Ben Brewer, Deseret News
OGDEN — Speaking a few words in Portuguese, including the words that translated meant "for hope," Robbie Parker released a flying lantern representing his daughter into the dark sky.
What followed from Parker, his family and a large crowd that had gathered to support them were applause, hugs, tears and the playing of "Amazing Grace" on bagpipes.
An estimated 1,000 people gathered Thursday at Ben Lomond High School to both mourn and celebrate the lives of 26 students and teachers tragically killed at Sandy Hook Elementary in Newtown, Conn., including Parker's 6-year-old daughter, Emilie, a native of Ogden.
Standing at the 50 yard line of the high school football field, the public memorial service ended with members of the community selected release flying lanterns one by one into the air.
Before each lantern was released, the name of one of the teachers or students killed was read aloud, along with a sentence or two about them. Some choked up as they read and could barely finish reading the card.
At the end of the line was Robbie Parker, who read the name of his daughter.
The release of the lanterns capped off an hourlong memorial service during which an emotional Parker showed tears, gratitude and at times humor to try and help cope with the unimaginable tragedy his family has faced.
"This sucks. There's no reason for us to be here tonight," were Parker's opening words to the crowd that gathered inside the school's atrium.
But at the same time, Parker also said he was "so thankful for everybody that's here."

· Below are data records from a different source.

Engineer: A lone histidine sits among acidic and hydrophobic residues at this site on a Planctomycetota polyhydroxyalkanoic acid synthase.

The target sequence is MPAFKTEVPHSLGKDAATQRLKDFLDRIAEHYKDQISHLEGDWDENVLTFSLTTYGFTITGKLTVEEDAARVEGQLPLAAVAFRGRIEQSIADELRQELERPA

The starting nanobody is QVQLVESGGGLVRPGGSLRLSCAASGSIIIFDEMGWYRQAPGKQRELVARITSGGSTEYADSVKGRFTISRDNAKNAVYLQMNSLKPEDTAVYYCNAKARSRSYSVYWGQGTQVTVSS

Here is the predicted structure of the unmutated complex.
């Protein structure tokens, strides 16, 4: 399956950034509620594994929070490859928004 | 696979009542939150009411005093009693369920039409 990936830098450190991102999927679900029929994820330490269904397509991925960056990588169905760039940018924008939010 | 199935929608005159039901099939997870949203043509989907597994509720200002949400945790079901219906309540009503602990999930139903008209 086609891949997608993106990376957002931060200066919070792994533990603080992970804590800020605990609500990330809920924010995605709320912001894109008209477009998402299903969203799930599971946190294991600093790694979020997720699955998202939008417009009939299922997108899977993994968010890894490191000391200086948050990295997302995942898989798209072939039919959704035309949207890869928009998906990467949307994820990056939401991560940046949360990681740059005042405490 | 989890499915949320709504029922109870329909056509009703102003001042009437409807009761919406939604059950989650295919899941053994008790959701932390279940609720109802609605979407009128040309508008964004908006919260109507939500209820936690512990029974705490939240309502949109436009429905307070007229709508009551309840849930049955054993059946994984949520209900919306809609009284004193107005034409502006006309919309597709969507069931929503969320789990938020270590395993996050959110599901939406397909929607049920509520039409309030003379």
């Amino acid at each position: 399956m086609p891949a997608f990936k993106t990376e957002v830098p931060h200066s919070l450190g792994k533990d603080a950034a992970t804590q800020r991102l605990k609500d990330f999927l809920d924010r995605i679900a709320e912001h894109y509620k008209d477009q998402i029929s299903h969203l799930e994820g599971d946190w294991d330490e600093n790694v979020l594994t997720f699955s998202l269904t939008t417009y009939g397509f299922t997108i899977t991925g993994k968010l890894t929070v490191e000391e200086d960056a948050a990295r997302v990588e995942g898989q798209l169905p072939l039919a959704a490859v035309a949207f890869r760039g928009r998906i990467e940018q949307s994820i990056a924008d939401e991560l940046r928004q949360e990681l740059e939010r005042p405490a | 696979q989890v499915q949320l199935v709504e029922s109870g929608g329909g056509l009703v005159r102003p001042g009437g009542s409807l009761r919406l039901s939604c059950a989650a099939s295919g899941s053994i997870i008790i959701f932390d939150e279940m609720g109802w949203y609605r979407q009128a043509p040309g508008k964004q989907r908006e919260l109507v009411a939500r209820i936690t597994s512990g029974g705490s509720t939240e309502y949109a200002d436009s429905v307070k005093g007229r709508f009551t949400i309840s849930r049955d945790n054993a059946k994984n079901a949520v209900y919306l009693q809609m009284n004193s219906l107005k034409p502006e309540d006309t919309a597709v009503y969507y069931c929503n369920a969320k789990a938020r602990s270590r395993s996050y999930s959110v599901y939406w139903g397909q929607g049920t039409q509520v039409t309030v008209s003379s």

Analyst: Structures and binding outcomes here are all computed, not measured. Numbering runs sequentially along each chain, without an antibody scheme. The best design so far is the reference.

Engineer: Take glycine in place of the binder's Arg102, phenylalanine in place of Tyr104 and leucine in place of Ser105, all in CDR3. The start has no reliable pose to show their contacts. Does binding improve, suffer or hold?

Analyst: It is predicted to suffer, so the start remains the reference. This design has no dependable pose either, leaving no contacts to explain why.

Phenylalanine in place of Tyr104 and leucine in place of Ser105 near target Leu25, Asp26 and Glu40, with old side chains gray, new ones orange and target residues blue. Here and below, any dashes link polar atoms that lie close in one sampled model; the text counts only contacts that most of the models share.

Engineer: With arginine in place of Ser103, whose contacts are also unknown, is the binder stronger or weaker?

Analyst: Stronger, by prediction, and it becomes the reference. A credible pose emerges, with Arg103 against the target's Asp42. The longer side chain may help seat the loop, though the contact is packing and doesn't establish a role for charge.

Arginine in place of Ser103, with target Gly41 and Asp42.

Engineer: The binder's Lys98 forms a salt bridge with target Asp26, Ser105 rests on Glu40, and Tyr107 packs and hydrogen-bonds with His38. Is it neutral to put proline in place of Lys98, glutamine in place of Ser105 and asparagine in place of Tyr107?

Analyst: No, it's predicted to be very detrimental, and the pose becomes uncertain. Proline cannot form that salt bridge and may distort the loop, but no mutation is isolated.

Robbie and Alissa Parker met at and graduated from Ben Lomond. For the past several years, they had been moving to different states and recently had found a home in Newtown.
Robbie Parker said Thursday that coming home and seeing the streets of Ogden lined with pink ribbons — Emilie's favorite color — and green and white ribbons — Sandy Hook's school colors — was overwhelming.

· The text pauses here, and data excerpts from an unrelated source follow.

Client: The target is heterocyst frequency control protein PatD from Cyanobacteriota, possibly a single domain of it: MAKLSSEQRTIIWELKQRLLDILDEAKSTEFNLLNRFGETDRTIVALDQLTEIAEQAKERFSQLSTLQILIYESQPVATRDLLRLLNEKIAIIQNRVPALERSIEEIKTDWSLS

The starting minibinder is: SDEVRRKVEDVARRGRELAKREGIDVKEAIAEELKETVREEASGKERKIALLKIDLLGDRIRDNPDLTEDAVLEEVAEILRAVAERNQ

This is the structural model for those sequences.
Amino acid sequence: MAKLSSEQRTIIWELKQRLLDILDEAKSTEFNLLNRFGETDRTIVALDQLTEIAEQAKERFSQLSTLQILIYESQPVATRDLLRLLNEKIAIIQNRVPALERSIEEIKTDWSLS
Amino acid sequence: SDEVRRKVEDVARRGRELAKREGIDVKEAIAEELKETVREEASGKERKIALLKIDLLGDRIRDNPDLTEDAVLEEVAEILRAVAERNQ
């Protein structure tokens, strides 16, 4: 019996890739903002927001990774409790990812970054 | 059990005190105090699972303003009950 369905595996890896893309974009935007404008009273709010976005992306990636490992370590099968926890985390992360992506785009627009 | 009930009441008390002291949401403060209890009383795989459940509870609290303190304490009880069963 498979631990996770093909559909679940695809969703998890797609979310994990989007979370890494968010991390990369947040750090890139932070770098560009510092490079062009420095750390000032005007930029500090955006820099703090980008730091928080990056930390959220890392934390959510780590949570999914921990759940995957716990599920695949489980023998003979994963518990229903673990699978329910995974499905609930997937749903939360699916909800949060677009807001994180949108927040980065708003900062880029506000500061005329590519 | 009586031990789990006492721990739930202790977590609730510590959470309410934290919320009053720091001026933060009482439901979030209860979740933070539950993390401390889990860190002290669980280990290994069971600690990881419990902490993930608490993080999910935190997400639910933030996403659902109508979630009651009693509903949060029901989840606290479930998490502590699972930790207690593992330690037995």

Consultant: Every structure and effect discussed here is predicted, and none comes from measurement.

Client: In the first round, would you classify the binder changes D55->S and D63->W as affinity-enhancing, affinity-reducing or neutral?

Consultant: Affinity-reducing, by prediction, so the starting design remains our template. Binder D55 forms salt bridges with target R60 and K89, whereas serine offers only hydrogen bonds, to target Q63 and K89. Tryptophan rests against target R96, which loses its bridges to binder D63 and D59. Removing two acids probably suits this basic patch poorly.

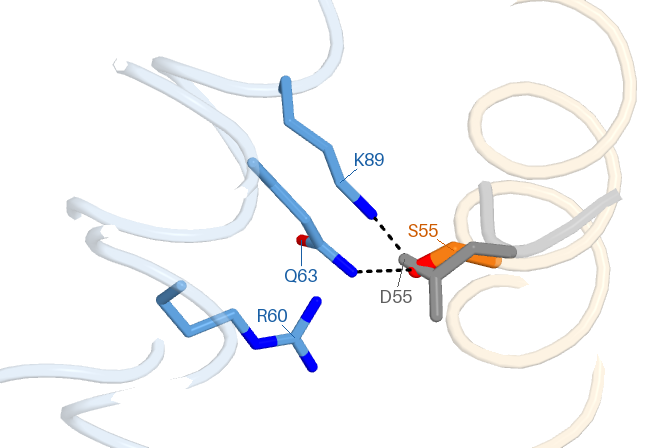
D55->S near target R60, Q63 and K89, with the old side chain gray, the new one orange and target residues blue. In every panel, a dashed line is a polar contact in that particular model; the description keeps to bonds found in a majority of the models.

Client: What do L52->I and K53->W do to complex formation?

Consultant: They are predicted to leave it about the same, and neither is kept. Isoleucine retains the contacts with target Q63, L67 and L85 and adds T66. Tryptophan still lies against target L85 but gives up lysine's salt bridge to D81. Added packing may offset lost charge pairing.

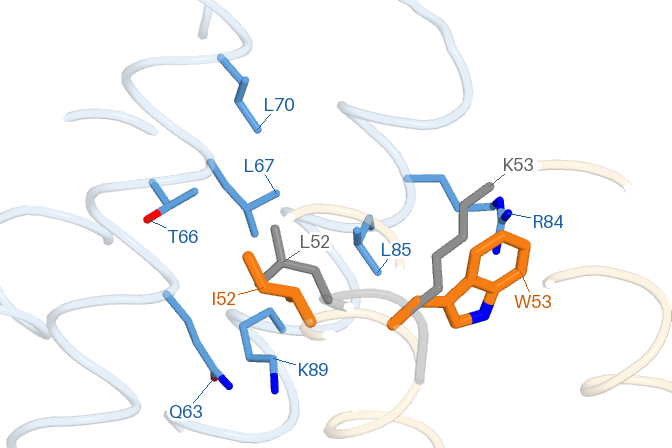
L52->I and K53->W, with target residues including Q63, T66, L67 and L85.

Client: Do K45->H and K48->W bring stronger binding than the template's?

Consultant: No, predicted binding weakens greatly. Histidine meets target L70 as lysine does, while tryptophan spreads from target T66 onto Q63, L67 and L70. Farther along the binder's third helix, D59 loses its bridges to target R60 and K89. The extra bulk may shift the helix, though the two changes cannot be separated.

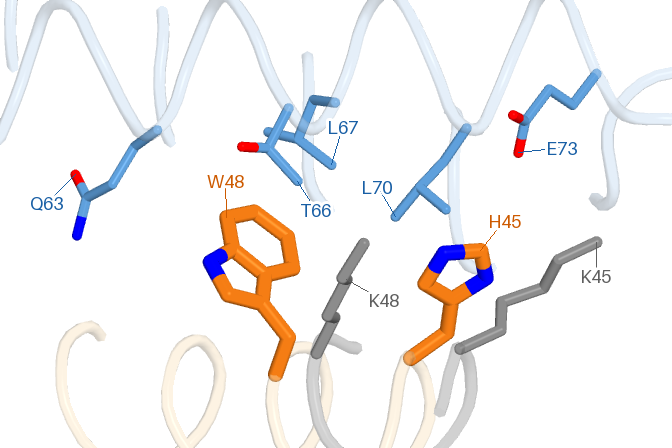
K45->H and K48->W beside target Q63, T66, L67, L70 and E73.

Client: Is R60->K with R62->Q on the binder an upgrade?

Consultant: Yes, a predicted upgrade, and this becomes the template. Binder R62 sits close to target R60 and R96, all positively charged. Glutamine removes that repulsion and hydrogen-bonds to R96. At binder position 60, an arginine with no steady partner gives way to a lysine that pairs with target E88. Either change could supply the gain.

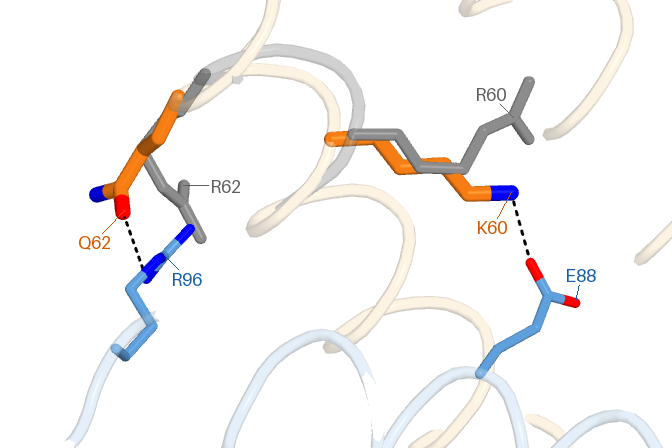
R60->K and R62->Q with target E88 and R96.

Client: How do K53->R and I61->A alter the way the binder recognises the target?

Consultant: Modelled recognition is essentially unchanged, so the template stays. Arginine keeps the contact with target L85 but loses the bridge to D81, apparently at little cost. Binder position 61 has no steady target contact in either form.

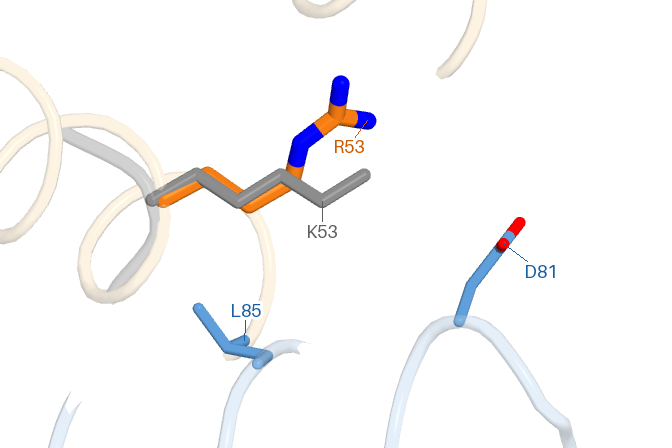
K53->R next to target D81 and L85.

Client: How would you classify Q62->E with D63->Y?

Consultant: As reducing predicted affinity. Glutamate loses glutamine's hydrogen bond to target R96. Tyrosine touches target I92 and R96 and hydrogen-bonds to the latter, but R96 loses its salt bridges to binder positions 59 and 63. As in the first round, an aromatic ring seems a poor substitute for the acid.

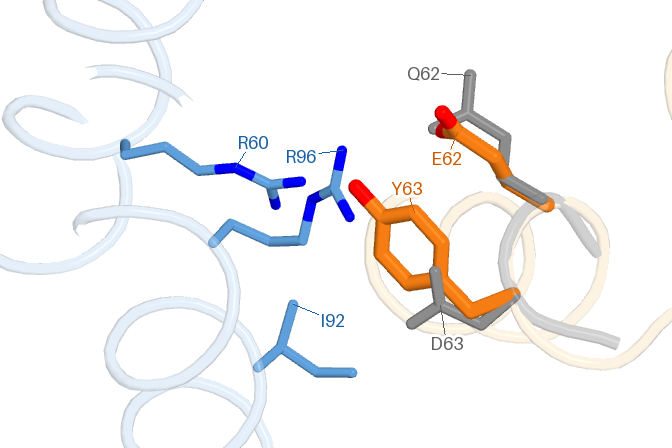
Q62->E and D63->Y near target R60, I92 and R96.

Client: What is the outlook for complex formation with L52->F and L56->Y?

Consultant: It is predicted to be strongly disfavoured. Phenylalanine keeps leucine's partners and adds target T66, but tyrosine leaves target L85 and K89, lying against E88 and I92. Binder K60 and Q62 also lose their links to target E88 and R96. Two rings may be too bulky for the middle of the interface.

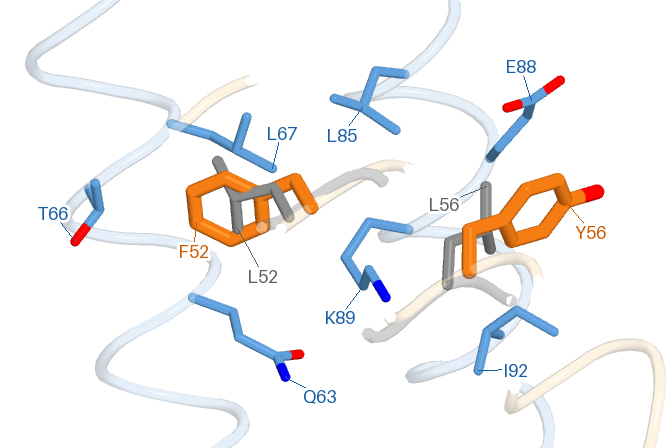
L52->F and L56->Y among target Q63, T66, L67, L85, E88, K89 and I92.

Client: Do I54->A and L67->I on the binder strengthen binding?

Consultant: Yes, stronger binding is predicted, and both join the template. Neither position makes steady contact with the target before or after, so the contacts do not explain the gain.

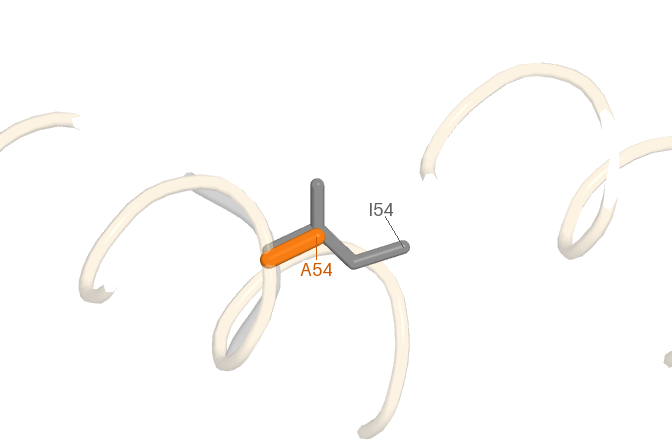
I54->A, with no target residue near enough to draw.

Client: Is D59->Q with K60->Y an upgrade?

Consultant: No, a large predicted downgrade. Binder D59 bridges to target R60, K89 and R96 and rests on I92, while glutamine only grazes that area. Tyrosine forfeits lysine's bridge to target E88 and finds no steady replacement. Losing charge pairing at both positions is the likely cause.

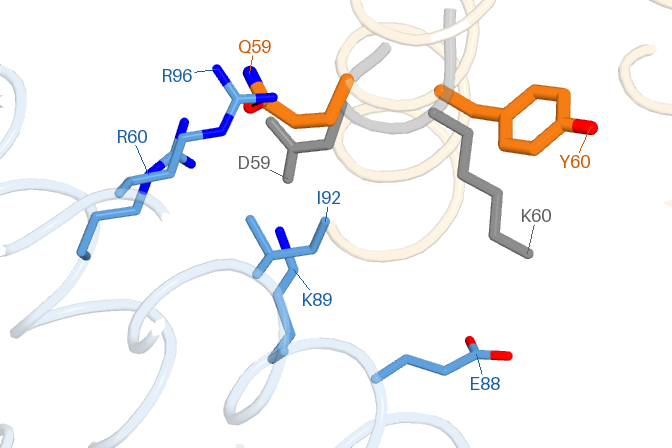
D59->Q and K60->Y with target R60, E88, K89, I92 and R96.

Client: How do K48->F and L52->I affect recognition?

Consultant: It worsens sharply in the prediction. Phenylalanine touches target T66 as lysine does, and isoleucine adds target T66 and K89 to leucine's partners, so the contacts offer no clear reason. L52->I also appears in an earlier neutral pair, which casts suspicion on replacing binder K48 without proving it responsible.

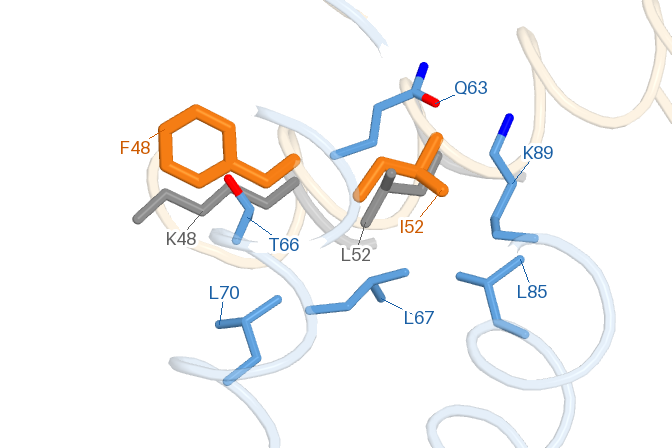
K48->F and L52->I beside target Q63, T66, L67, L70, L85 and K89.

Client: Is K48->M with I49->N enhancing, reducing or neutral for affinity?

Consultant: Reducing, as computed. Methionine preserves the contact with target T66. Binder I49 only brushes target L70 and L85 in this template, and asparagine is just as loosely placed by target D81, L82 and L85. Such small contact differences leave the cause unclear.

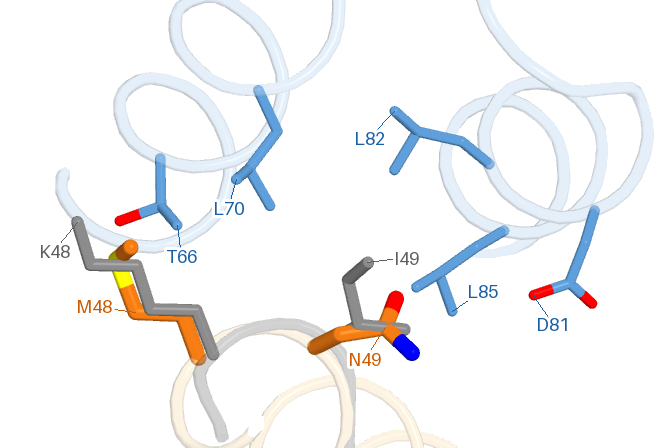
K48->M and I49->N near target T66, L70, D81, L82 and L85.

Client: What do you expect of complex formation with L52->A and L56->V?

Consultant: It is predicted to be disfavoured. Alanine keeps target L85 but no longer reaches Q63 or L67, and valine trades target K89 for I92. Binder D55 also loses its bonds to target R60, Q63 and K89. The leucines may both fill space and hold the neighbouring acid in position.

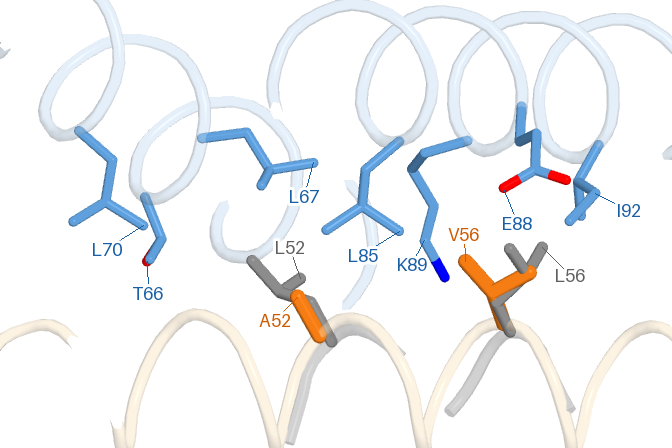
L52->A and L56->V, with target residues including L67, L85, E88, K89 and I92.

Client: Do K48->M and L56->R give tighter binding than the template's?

"It really made us feel like we were getting a big hug from everybody," he said. "With how crazy everything was back in Connecticut, I can't even begin to explain to help you guys understand what it was like."
Parker said he had been asked a lot lately how he was doing. "In my opinion, you need to come up with an alternate way to greet somebody," he joked.

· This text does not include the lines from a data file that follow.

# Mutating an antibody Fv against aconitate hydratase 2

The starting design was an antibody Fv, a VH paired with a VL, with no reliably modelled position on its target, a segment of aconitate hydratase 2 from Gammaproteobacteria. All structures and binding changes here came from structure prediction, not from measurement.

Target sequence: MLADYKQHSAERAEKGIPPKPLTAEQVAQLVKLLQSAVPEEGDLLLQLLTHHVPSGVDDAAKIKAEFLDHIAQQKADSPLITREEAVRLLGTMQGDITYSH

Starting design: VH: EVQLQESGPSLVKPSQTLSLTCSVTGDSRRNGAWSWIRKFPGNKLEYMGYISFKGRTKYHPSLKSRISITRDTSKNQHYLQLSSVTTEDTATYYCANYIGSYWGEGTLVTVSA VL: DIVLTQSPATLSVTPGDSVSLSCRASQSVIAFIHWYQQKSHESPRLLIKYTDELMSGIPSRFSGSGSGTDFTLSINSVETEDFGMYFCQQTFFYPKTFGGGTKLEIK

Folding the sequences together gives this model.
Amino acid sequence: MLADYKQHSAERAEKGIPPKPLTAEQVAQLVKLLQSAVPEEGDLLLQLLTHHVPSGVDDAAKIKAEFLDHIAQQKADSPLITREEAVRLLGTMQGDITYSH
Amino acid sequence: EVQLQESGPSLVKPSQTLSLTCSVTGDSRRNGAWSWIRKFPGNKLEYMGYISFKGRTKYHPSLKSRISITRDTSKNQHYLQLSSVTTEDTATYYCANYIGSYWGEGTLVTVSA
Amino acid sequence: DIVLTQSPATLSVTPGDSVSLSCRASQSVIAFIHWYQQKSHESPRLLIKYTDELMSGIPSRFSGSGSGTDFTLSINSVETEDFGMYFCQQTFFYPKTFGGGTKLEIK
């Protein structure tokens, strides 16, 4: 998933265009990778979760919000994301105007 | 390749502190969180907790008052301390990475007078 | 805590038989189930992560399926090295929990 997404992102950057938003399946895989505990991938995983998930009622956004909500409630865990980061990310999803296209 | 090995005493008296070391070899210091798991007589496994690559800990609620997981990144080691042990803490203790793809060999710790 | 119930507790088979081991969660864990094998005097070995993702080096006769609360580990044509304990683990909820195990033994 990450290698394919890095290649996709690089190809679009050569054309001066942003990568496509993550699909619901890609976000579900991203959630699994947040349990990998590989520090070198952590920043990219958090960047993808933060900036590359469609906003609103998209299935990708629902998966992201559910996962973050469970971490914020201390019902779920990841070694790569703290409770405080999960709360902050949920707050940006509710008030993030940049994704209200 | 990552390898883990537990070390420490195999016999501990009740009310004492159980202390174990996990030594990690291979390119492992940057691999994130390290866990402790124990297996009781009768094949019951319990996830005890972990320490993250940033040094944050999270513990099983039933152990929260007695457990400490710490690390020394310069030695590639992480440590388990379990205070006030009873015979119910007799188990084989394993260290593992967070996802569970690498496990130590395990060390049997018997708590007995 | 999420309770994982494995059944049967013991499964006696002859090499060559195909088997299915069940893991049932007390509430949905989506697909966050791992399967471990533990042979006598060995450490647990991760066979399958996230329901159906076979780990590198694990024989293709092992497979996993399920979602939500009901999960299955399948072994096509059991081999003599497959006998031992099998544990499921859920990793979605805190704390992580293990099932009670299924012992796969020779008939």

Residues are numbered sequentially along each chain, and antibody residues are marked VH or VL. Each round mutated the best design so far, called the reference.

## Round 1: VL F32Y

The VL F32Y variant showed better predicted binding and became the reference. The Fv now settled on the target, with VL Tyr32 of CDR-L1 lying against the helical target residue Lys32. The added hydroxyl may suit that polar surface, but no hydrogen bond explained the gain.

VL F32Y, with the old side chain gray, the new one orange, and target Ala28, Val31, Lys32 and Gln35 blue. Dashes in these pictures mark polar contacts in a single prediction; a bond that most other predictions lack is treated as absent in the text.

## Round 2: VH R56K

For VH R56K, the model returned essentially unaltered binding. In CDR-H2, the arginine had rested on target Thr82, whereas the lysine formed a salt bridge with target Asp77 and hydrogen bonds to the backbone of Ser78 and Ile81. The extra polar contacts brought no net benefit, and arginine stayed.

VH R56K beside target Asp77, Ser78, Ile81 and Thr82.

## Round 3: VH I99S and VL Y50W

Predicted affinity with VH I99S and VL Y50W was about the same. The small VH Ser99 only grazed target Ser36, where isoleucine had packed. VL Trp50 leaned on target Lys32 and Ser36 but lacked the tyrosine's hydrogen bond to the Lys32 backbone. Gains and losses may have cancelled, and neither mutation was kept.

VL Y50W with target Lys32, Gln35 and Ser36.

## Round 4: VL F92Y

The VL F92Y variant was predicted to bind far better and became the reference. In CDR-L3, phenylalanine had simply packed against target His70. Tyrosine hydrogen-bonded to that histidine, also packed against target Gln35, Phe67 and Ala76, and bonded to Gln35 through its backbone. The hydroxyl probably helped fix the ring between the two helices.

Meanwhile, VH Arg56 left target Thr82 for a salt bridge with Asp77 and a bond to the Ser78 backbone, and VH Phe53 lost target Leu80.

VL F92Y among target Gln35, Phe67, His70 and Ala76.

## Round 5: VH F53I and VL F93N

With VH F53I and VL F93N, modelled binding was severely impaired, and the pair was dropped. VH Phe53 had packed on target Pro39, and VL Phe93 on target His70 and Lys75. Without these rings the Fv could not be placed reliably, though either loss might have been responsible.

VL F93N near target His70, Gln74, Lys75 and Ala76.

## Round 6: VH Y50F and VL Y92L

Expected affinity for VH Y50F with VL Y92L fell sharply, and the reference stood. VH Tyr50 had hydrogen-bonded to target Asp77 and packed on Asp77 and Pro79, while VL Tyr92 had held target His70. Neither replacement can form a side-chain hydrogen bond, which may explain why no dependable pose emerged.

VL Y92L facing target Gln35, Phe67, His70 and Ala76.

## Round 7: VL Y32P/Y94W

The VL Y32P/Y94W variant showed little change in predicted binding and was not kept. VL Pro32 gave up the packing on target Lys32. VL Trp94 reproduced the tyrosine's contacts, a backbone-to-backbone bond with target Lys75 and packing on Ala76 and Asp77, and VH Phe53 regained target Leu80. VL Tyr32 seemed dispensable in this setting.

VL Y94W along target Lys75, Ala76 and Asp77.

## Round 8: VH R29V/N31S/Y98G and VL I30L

But he said he understood the pain people were feeling for his family was real and deep.
"At times we felt like we were mourning inside of a glass house because there was so much attention on the situation," he said. "Then, as we come here and start to see and feel all your love, we know everyone is deeply concerned, and we know it's from a pure place."
Parker said he recently drove past the first house he and his wife Alissa lived in on 23rd Street — the house where they lived with Emilie. He remembered their first Christmas, how they were so broke that year they could only afford homemade gifts, and how he badly attempted to knit a scarf and hat.
Emilie would take walks with her father along the parkway in Ogden, but they would never get far because she had to stop and pick every flower she saw, he said. He recalled how his daughter loved to pick flowers — all flowers, no matter whose yard they were in.
Parker said he finally told his daughter she could pick all the dandelions she wanted, but she had to ask for permission to pick any other flowers.
Brady Cottle, Emilie's uncle, shared favorite memories Emilie's cousins had of the girl with the long golden hair. They ranged from being the best hiker, to teaching a cousin how to draw, to cooking stinky desserts, to dancing and collecting caterpillars.
"Remember not what was lost but what was resonated from her," Cottle said.